(Records from a data collection):
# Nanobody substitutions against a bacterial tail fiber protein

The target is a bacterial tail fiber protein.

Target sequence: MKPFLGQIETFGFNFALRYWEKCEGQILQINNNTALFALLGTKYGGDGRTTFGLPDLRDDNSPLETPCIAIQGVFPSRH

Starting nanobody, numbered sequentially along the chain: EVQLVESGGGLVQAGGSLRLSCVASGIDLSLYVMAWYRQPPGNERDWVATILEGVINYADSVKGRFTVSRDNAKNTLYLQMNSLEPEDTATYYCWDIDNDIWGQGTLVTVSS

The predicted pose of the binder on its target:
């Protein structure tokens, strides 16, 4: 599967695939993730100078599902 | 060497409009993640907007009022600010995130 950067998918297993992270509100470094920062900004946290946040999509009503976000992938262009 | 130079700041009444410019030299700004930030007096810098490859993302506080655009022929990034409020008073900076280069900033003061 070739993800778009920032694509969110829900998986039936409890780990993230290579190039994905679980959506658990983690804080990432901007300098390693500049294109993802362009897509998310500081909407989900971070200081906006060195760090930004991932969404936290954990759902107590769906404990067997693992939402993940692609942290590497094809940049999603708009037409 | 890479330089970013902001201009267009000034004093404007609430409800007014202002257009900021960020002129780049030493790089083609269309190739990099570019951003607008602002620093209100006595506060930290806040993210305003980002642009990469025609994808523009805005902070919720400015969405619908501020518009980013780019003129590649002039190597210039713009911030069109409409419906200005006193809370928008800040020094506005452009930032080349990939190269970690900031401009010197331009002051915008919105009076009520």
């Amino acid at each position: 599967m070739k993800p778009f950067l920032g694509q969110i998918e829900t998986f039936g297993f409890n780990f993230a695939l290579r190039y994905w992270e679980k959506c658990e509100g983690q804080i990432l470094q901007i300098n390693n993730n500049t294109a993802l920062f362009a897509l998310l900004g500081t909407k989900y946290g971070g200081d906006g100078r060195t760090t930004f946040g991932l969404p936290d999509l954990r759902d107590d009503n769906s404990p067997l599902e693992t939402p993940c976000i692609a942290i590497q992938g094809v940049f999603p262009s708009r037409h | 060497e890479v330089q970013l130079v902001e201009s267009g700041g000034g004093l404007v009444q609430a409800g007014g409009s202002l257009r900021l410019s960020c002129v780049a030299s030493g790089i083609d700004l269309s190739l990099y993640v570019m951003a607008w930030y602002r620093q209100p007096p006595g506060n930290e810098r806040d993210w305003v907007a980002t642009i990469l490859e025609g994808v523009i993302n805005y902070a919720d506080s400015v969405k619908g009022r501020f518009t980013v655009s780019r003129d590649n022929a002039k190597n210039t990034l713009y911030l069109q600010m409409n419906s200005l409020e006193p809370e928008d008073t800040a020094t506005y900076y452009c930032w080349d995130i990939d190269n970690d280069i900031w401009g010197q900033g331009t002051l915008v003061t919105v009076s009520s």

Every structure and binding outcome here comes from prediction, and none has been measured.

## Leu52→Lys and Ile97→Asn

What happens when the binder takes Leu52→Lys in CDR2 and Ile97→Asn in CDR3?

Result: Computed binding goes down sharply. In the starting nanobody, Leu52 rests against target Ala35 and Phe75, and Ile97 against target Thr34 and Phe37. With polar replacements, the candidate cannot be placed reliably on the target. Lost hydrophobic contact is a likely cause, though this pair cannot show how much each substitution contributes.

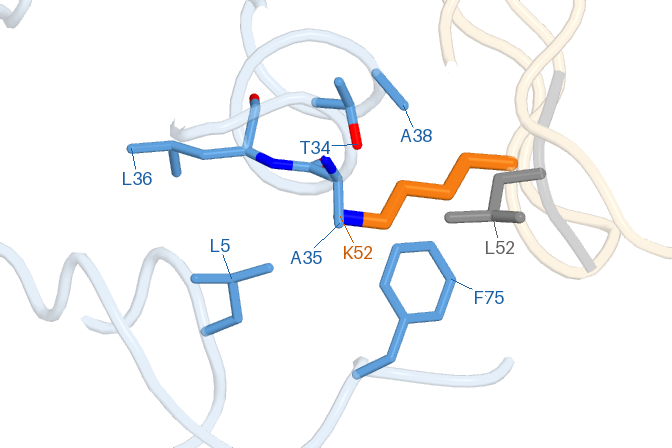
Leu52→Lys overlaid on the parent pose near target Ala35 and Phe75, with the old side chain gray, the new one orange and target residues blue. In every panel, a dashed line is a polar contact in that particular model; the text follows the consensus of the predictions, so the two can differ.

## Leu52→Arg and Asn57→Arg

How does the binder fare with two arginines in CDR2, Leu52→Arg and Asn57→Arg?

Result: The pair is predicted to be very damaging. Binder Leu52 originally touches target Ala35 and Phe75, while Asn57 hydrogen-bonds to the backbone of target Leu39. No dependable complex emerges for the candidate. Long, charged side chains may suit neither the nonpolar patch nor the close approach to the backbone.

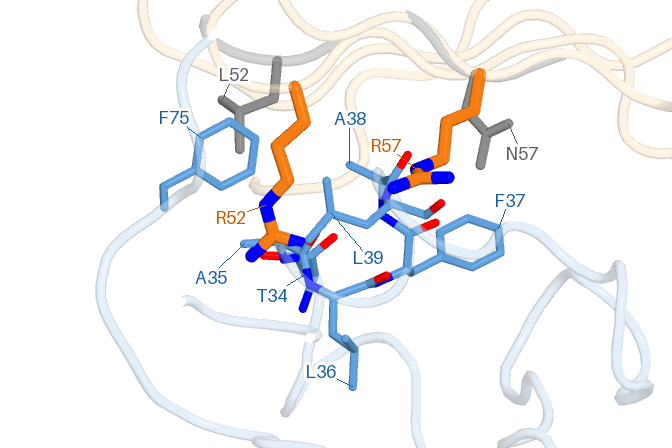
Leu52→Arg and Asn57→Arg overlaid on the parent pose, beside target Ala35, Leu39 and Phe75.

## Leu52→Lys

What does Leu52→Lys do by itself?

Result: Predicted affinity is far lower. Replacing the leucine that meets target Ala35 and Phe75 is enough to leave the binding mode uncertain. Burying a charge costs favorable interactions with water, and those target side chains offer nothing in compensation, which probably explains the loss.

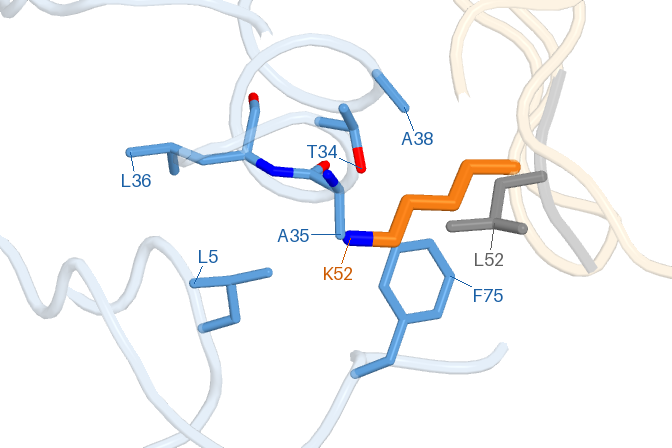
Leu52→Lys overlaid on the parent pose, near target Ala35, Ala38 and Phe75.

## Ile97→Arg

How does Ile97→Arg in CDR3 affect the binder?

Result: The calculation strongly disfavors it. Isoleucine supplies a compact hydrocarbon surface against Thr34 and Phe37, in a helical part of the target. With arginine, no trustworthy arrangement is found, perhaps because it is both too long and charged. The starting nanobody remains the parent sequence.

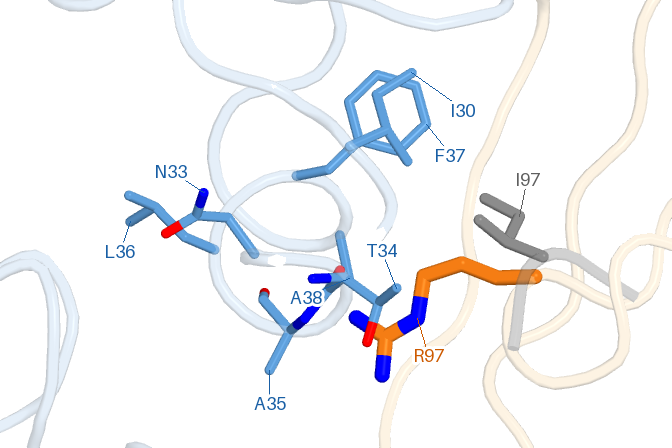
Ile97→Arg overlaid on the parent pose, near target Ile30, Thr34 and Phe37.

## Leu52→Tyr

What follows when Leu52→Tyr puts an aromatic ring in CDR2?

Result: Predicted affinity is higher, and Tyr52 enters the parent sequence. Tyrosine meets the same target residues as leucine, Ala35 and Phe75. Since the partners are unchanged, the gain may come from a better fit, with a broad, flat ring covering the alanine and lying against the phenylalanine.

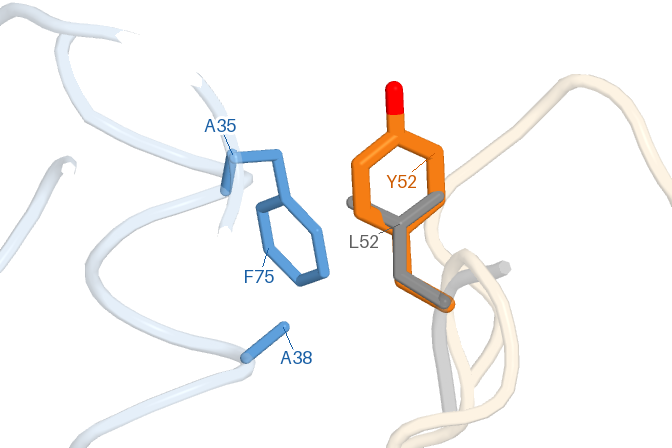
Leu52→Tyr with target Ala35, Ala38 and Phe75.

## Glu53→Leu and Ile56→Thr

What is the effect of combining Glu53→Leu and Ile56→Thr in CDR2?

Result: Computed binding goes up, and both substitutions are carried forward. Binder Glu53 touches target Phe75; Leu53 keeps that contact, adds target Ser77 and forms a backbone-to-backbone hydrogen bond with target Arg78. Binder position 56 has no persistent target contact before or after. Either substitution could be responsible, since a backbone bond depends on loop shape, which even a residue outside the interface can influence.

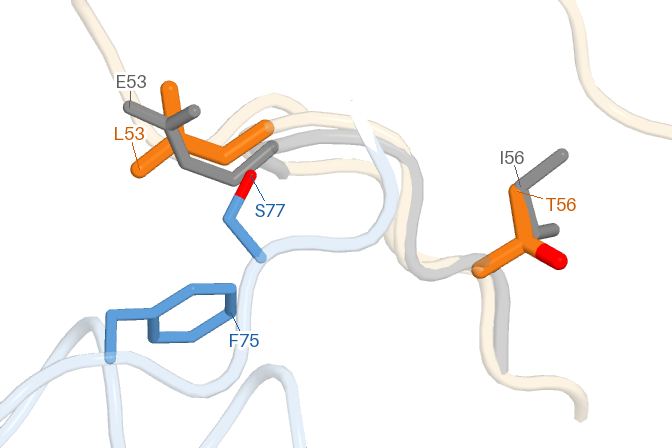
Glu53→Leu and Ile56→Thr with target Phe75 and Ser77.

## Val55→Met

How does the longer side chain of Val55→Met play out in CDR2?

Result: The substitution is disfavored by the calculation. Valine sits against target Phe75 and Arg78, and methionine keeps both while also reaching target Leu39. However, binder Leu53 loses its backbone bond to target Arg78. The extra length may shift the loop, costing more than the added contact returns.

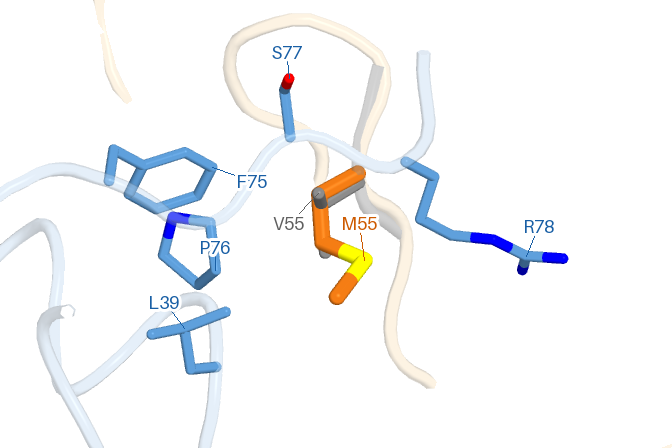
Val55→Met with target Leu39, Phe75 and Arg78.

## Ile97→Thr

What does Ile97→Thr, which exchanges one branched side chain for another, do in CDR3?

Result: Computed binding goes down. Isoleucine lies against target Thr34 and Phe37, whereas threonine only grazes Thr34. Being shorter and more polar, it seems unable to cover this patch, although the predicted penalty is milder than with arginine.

(BRIEF):
Only the lines from the first line of the records through the line containing "The predicted pose" should be repeated, exactly as they appear.

(RESULT OF THE TASK):
# Nanobody substitutions against a bacterial tail fiber protein

The target is a bacterial tail fiber protein.

Target sequence: MKPFLGQIETFGFNFALRYWEKCEGQILQINNNTALFALLGTKYGGDGRTTFGLPDLRDDNSPLETPCIAIQGVFPSRH

Starting nanobody, numbered sequentially along the chain: EVQLVESGGGLVQAGGSLRLSCVASGIDLSLYVMAWYRQPPGNERDWVATILEGVINYADSVKGRFTVSRDNAKNTLYLQMNSLEPEDTATYYCWDIDNDIWGQGTLVTVSS

The predicted pose of the binder on its target:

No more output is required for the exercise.